In the absence of government support, both have created an industry which contributes substantially to the wealth of the nation,” Vir said. According to the festival organisers, the four-day event was “a celebration for the people” who believe Nollywood to be one of the greatest things that has come out of Nigeria. Indeed, as journalist Chinyere Okoye says: “Nollywood movies project the country’s lifestyle, culture, local fashion, burning issues and problems plaguing the society.”
Young Africans are developing a new identity in connection with the rest of the world taking the advantage of greater political stability in most countries. They aspire to exert a greater level of influence both at home and abroad with an expanding community of independent creators.

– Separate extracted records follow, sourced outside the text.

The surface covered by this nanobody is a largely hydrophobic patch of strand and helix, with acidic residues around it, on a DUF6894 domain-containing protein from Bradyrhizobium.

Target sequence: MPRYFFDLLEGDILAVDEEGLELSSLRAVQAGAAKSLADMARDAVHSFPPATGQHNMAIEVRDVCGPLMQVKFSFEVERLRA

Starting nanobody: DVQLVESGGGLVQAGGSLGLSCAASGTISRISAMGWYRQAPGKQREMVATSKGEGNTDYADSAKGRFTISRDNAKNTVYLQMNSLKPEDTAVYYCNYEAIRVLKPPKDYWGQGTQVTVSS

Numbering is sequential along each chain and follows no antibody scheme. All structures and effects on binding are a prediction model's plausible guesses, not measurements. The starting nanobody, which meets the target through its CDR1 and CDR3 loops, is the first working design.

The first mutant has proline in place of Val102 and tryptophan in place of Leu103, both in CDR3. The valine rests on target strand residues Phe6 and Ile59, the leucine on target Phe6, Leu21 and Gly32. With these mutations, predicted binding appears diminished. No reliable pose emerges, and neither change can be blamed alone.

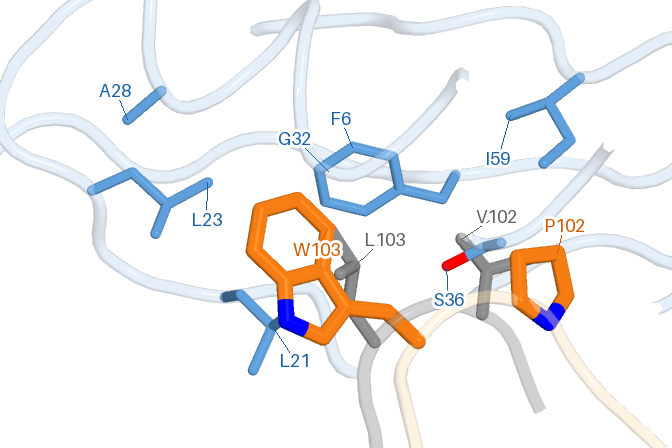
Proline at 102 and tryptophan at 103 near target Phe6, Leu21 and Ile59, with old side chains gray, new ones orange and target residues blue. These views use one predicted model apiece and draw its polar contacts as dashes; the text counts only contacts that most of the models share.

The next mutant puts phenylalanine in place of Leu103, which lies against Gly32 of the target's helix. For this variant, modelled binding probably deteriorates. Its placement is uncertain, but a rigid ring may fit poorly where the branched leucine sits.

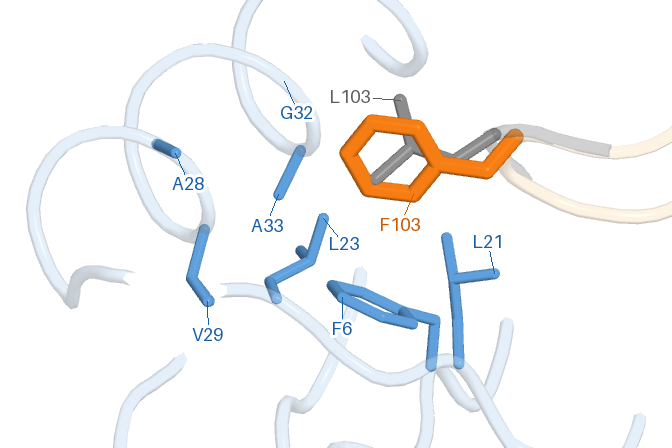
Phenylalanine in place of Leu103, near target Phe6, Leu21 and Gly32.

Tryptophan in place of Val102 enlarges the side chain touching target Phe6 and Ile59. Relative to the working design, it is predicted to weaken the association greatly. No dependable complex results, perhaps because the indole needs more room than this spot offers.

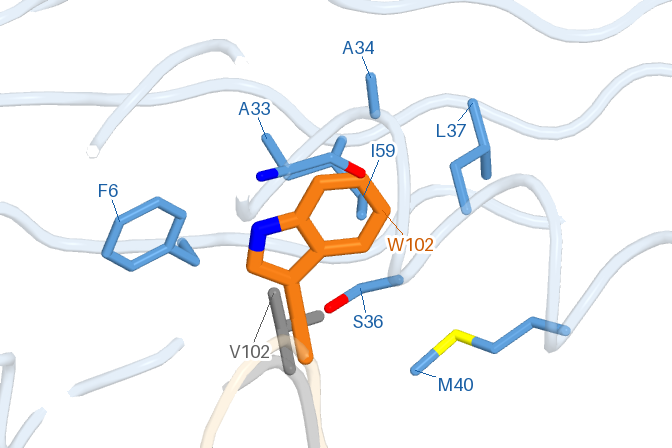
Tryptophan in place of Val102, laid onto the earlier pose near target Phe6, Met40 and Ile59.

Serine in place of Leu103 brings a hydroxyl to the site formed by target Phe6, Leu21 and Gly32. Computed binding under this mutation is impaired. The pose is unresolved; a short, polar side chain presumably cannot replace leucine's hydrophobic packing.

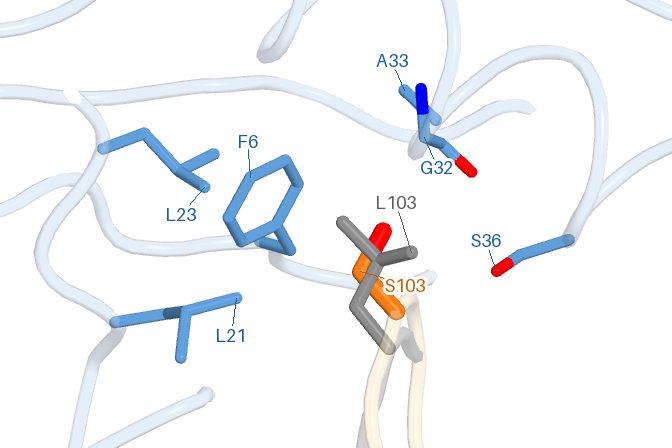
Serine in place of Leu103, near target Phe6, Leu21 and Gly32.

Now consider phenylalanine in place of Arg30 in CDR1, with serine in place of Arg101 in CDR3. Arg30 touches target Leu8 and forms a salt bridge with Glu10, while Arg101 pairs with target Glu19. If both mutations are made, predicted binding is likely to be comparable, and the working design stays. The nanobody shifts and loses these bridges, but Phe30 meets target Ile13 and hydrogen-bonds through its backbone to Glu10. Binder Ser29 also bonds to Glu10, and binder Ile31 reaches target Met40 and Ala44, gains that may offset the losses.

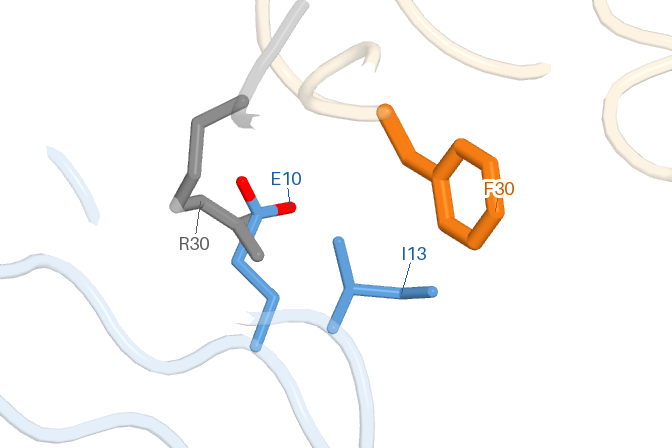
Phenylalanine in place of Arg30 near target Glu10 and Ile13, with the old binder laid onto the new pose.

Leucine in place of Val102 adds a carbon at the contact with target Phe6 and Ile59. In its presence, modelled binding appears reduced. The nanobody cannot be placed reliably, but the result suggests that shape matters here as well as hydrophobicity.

Mobile phone subscriptions, set to increase further in 2010, play an important part on new developments at every level, from trade to billing mechanisms to increase mobile advertising space. According to an ITU document’s Information Society Statistical Profiles 2009: Africa, “The increase in the number of mobile cellular subscriptions over the last five years has defied all predictions”.
Indeed, Euromonitor International data shows that the Middle East and Africa remains the region with the highest mobile phone subscription growth rate. On the other hand Africa’s digital divide in comparison with the rest of the world remains substantial.
Taking into account Euromonitor International figures on education in Nigeria, which reveal that only 3.8% of the population of 154.7 million have completed higher education, it could be argued that only a negligible fraction of the population have access to luxury. Yet, it is nonetheless a large number of individuals in highly populated countries such as Nigeria.